▶ DATA FOR THIS EXERCISE
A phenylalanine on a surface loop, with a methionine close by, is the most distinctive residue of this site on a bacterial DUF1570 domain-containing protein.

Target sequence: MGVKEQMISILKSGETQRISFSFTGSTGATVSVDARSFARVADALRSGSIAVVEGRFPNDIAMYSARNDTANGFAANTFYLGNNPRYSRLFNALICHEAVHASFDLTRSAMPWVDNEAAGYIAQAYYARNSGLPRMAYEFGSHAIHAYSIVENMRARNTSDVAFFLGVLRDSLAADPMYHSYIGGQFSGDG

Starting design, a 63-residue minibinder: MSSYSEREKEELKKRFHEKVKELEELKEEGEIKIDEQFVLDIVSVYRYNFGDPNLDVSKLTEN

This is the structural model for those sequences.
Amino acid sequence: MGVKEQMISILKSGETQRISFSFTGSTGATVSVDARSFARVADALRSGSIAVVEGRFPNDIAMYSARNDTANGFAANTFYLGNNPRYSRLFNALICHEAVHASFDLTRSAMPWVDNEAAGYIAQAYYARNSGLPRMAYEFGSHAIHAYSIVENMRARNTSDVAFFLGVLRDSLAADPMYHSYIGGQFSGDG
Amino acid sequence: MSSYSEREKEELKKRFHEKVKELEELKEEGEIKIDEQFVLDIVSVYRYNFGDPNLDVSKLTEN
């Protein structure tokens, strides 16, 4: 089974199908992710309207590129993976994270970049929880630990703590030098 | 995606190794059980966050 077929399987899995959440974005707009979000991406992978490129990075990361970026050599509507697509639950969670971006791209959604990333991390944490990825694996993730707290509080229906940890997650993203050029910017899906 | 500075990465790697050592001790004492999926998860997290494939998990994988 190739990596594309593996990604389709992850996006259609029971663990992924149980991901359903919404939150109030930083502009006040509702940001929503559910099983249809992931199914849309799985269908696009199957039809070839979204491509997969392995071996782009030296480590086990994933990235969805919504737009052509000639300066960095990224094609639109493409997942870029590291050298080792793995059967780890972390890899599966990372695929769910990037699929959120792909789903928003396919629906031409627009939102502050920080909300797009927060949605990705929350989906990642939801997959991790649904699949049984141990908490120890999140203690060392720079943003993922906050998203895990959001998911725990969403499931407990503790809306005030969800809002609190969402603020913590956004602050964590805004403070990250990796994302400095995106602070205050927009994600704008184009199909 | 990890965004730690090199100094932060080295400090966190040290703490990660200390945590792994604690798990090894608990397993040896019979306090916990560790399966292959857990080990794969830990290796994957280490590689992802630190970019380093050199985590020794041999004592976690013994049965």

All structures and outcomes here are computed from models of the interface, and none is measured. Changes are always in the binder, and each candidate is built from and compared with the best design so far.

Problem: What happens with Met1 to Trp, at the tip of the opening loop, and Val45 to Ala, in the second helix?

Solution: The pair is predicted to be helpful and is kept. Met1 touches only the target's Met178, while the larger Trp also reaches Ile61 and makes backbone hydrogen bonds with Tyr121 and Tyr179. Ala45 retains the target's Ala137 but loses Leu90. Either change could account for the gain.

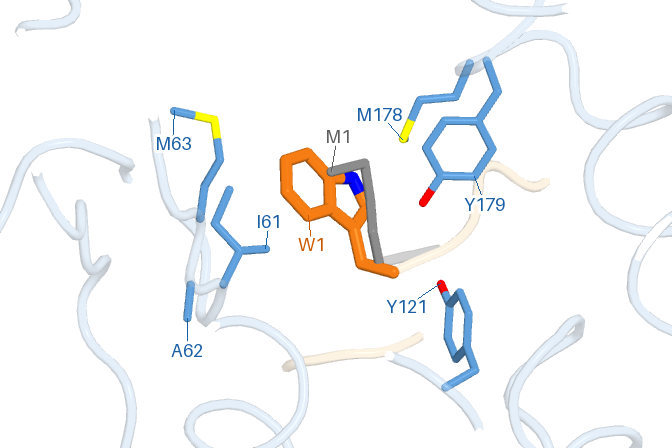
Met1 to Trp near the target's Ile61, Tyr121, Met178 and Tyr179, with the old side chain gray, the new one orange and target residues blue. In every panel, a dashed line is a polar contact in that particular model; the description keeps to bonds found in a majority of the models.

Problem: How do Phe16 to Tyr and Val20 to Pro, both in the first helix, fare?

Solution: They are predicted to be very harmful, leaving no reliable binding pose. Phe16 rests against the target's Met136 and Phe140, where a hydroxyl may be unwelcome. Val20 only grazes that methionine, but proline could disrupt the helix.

...

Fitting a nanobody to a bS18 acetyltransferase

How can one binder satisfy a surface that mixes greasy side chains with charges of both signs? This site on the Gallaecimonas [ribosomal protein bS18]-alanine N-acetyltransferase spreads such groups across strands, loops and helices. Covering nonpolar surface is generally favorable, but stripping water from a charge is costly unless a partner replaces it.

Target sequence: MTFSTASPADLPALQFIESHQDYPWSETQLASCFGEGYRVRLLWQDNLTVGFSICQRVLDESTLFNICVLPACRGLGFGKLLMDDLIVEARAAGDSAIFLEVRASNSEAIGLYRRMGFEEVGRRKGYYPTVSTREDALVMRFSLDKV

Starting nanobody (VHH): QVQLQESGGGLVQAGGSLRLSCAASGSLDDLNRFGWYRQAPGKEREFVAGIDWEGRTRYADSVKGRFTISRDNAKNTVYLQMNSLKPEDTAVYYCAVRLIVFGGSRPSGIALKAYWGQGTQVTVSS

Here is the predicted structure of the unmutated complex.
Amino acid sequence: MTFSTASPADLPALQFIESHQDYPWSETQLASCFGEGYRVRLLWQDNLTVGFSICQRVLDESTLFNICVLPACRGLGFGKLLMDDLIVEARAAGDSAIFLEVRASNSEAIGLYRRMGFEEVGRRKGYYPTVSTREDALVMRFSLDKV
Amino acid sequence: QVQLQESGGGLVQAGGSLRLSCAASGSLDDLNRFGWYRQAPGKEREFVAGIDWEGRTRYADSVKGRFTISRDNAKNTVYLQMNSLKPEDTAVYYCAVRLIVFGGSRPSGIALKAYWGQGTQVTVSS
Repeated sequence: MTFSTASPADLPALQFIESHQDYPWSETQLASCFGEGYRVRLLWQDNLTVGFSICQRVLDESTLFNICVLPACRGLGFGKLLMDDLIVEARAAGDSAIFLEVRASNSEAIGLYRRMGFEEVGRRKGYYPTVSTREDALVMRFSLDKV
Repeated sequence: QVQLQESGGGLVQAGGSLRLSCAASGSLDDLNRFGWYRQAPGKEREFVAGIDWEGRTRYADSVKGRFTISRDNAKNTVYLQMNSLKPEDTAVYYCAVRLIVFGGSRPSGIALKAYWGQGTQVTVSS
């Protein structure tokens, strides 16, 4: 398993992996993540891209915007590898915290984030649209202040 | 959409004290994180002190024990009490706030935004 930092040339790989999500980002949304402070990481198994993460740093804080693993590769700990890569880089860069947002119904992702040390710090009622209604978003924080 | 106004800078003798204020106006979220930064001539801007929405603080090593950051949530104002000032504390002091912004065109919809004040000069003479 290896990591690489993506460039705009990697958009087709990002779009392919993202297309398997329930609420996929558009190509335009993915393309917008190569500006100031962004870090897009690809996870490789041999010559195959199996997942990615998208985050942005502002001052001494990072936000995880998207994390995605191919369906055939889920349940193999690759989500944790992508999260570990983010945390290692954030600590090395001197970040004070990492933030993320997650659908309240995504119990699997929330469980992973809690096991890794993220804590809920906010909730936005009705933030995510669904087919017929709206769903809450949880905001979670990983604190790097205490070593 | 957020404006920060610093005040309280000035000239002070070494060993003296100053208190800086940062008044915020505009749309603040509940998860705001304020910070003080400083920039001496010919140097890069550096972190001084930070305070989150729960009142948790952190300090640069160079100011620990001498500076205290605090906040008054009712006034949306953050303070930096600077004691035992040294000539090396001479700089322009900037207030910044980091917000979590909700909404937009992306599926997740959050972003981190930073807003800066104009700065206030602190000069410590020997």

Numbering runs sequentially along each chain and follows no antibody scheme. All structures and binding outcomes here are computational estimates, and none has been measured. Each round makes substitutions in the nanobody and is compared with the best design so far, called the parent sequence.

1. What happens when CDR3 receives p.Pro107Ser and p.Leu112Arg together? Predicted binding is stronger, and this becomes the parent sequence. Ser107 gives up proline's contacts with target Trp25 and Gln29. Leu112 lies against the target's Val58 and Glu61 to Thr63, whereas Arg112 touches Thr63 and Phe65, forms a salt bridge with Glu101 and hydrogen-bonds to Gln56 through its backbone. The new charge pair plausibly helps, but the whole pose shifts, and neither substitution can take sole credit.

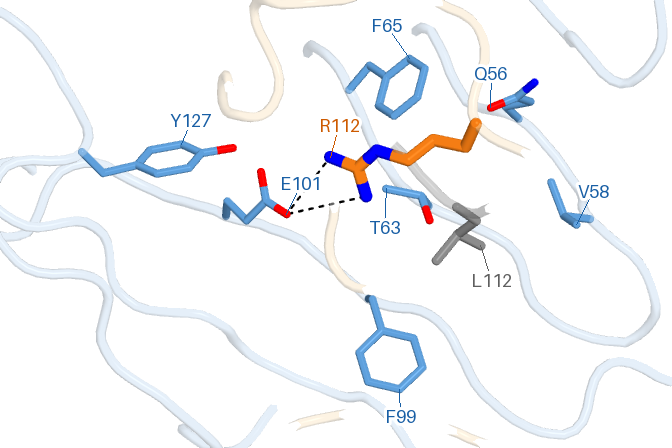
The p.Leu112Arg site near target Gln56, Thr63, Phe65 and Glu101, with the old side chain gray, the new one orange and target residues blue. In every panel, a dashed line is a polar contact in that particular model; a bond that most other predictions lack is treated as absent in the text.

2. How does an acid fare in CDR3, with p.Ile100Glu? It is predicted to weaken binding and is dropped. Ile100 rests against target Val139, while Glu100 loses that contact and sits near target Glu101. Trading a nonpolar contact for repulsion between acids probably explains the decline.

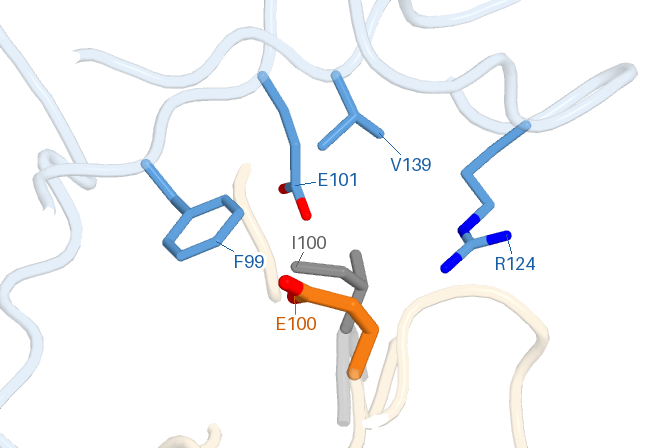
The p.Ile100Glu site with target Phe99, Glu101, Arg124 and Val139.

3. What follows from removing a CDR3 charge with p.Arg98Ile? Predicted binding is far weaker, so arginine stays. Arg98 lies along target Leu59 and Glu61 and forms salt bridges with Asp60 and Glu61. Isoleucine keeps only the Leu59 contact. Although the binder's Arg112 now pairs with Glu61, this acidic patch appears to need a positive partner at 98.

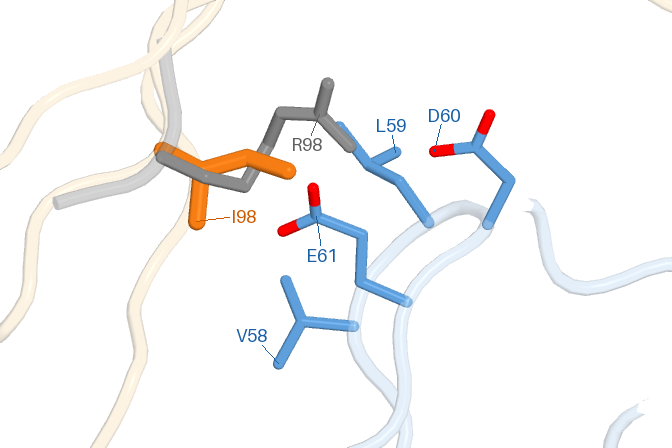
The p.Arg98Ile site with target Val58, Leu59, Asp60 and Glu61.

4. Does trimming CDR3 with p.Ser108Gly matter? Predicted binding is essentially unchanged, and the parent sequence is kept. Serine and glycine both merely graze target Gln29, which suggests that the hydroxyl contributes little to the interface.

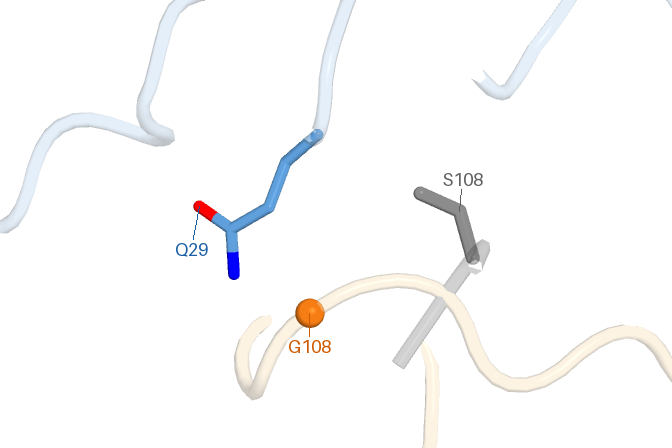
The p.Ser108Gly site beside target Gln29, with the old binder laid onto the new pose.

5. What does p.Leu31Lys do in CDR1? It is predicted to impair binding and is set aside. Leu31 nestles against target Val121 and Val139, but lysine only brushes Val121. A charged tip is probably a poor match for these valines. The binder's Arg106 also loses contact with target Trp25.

▶ ACTIVITY
Among the entries above, copy exactly the stretch from the line holding "Solution: The pair" through the line holding "Solution: They are", leaving out any pictures.

▶ TASK OUTPUT
Solution: The pair is predicted to be helpful and is kept. Met1 touches only the target's Met178, while the larger Trp also reaches Ile61 and makes backbone hydrogen bonds with Tyr121 and Tyr179. Ala45 retains the target's Ala137 but loses Leu90. Either change could account for the gain.

Met1 to Trp near the target's Ile61, Tyr121, Met178 and Tyr179, with the old side chain gray, the new one orange and target residues blue. In every panel, a dashed line is a polar contact in that particular model; the description keeps to bonds found in a majority of the models.

Problem: How do Phe16 to Tyr and Val20 to Pro, both in the first helix, fare?

Solution: They are predicted to be very harmful, leaving no reliable binding pose. Phe16 rests against the target's Met136 and Phe140, where a hydroxyl may be unwelcome. Val20 only grazes that methionine, but proline could disrupt the helix.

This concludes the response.